1,2 Millionen Euro für fünf neue Schutzambulanzen. Sie werden an fünf Klinikstandorten eingerichtet, um alle Regionen abzudecken

Für mehr Kinderschutz: Die Senatoren Mario Czaja (CDU, l.) Sandra Scheeres (SPD) und Thomas Heilmann

Für mehr Kinderschutz: Die Senatoren Mario Czaja (CDU, l.) Sandra Scheeres (SPD) und Thomas Heilmann

Foto: Amin Akhtar

Wenn Sozialarbeiter, Lehrer oder Kinderärzte Zweifel haben, ob die Verletzungen eines Kindes von einem Unfall herrühren oder von Misshandlungen, können sie sich künftig an eine von fünf Kinderschutzambulanzen wenden. Am Freitag unterzeichneten Bildungssenatorin Sandra Scheeres (SPD), Gesundheitssenator Mario Czaja (CDU) und Justizsenator Thomas Heilmann (CDU) eine Rahmenvereinbarung, die das Netzwerk Kinderschutz verstärken soll.

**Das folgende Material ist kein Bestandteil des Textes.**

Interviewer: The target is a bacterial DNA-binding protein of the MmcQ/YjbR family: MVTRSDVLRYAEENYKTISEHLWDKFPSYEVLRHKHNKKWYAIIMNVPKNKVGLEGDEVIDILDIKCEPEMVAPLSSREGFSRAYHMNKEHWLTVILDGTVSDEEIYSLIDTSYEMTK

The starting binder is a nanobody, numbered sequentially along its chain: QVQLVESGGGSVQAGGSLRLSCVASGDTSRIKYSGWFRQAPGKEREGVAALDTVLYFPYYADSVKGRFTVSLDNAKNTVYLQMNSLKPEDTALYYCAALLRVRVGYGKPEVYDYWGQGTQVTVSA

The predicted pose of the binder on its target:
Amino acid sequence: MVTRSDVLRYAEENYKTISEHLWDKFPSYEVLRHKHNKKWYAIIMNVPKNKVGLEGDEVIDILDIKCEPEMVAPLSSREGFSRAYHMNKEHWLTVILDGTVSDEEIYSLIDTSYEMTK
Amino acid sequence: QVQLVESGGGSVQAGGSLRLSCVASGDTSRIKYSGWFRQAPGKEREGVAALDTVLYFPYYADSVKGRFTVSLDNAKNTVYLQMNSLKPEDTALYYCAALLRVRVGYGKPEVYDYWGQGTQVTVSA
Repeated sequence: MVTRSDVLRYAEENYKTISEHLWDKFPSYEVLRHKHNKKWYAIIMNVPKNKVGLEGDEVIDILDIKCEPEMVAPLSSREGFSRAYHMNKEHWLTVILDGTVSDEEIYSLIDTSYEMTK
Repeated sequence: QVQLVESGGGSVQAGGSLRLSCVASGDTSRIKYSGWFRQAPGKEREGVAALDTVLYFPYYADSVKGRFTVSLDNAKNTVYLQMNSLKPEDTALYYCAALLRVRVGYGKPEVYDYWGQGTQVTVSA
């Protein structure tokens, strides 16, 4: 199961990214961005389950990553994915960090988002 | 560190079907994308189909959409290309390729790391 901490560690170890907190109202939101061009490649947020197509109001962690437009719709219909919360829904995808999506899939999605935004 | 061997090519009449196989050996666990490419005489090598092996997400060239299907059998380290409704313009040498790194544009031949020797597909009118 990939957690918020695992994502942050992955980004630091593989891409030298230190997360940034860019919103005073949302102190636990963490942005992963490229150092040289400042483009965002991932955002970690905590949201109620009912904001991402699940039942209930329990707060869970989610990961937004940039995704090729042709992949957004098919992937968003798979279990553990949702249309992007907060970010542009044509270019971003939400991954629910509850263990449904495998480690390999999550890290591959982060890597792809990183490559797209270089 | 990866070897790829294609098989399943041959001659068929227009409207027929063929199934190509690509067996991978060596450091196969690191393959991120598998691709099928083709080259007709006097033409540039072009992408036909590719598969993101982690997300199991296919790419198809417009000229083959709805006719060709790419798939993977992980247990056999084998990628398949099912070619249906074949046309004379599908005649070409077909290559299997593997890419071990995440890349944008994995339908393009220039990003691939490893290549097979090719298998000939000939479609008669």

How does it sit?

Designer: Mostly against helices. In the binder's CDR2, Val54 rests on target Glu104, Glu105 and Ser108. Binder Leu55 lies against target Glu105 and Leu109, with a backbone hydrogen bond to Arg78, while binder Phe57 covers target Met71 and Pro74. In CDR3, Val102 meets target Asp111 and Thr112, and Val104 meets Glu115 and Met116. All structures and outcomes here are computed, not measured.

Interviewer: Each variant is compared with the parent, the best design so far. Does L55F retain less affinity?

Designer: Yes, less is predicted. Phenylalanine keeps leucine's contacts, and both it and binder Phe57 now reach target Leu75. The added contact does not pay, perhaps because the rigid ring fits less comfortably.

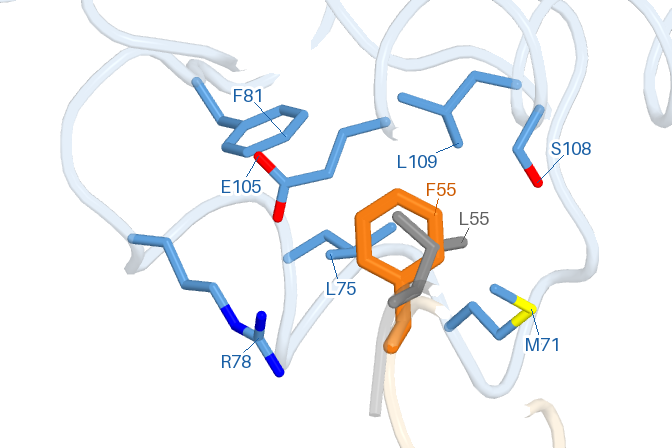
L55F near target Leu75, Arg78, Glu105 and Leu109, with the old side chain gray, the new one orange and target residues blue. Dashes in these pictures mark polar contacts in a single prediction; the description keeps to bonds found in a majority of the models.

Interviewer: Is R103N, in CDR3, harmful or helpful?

Bei 3660 Kindern lag eine mögliche Gefährdung vor

Die Kinderschutzambulanzen werden an fünf Klinikstandorten eingerichtet, um alle Regionen abzudecken. Ab Mitte Februar wird es die festen Anlaufstellen mit einem Team von besonders geschulten Krankenschwestern, Psychologen und Ärzten an den DRK-Kliniken Westend, am Helios-Klinikum Buch, am St.-Joseph-Krankenhaus Tempelhof, am Vivantes Klinikum Neukölln und am Virchow-Klinikum in Wedding geben. Finanziert werden die Ambulanzen vom Land Berlin mit 1,2 Millionen Euro und durch einen Eigenanteil der Kliniken.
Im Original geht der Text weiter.